* Problem description *
Within the entries that follow, show each line where the word "lead" occurs.
· · · · · · ·
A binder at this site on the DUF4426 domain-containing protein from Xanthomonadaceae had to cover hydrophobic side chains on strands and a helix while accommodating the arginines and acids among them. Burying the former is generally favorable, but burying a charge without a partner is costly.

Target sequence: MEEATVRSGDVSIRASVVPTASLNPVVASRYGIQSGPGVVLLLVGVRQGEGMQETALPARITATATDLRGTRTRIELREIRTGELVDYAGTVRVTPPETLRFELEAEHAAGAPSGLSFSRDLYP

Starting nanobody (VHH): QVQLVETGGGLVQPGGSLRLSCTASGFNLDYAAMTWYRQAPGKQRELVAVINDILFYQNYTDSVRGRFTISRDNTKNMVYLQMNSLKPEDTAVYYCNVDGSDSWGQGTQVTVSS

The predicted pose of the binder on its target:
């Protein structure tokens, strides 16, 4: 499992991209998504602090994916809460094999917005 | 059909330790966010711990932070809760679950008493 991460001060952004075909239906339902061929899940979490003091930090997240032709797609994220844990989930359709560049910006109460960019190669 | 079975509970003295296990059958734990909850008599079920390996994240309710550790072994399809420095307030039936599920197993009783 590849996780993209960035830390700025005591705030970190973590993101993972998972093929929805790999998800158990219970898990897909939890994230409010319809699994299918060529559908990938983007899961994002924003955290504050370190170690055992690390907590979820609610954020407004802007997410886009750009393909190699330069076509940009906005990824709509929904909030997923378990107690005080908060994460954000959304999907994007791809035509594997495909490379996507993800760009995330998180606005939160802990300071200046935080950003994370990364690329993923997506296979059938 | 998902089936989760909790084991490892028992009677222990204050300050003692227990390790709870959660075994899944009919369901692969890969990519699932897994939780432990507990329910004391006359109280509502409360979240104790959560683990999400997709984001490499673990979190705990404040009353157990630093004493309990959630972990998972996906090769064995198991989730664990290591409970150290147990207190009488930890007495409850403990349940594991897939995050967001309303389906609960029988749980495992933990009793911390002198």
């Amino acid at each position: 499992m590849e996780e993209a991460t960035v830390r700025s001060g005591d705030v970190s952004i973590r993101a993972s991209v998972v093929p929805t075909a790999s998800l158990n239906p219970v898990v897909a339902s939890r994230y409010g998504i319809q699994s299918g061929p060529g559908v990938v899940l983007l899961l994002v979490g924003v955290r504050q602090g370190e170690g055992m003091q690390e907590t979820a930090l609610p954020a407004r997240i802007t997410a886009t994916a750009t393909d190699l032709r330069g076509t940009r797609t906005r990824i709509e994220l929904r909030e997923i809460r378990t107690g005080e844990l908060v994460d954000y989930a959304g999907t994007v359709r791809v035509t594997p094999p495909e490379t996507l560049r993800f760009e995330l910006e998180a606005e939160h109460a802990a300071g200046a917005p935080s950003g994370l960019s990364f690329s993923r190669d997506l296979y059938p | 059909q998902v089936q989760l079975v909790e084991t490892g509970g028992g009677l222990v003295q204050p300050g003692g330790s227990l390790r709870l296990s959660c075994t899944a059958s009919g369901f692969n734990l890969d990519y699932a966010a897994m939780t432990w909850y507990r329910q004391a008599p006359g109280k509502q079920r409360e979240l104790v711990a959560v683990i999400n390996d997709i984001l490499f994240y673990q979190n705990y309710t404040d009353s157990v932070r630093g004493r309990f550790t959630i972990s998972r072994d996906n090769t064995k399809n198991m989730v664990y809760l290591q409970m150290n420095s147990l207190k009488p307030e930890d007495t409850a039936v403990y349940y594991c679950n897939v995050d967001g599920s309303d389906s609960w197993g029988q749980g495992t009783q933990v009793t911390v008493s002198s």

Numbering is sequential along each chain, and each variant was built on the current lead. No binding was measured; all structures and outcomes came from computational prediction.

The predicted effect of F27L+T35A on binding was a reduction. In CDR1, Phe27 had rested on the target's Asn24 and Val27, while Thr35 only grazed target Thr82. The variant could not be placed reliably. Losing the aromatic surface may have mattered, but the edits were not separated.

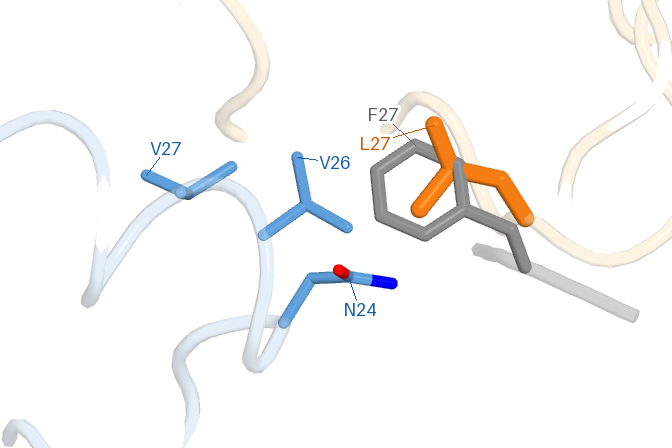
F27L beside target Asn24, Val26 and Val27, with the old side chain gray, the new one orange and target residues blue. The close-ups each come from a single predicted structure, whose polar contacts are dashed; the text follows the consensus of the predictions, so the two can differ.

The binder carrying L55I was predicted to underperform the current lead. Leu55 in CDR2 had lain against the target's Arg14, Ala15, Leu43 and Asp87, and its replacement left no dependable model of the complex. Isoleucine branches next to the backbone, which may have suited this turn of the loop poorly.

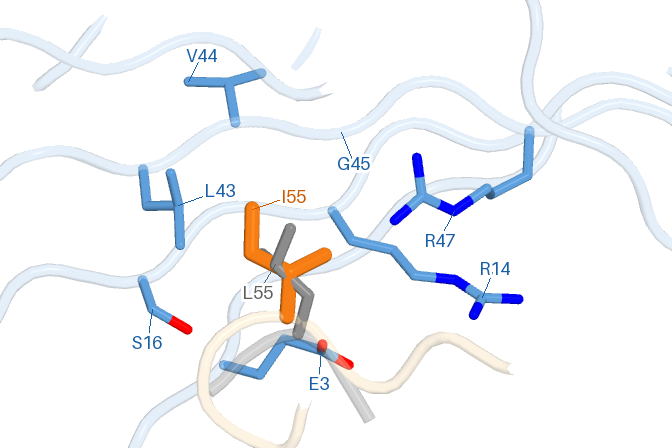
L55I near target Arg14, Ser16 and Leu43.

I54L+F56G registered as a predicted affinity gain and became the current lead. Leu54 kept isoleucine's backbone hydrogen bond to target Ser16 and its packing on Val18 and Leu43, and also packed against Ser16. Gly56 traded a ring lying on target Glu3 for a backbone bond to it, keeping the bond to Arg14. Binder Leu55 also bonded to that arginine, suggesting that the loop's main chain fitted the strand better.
· · · · · · ·
* Result of the task *
Numbering is sequential along each chain, and each variant was built on the current lead. No binding was measured; all structures and outcomes came from computational prediction.
The binder carrying L55I was predicted to underperform the current lead. Leu55 in CDR2 had lain against the target's Arg14, Ala15, Leu43 and Asp87, and its replacement left no dependable model of the complex. Isoleucine branches next to the backbone, which may have suited this turn of the loop poorly.
I54L+F56G registered as a predicted affinity gain and became the current lead. Leu54 kept isoleucine's backbone hydrogen bond to target Ser16 and its packing on Val18 and Leu43, and also packed against Ser16. Gly56 traded a ring lying on target Glu3 for a backbone bond to it, keeping the bond to Arg14. Binder Leu55 also bonded to that arginine, suggesting that the loop's main chain fitted the strand better.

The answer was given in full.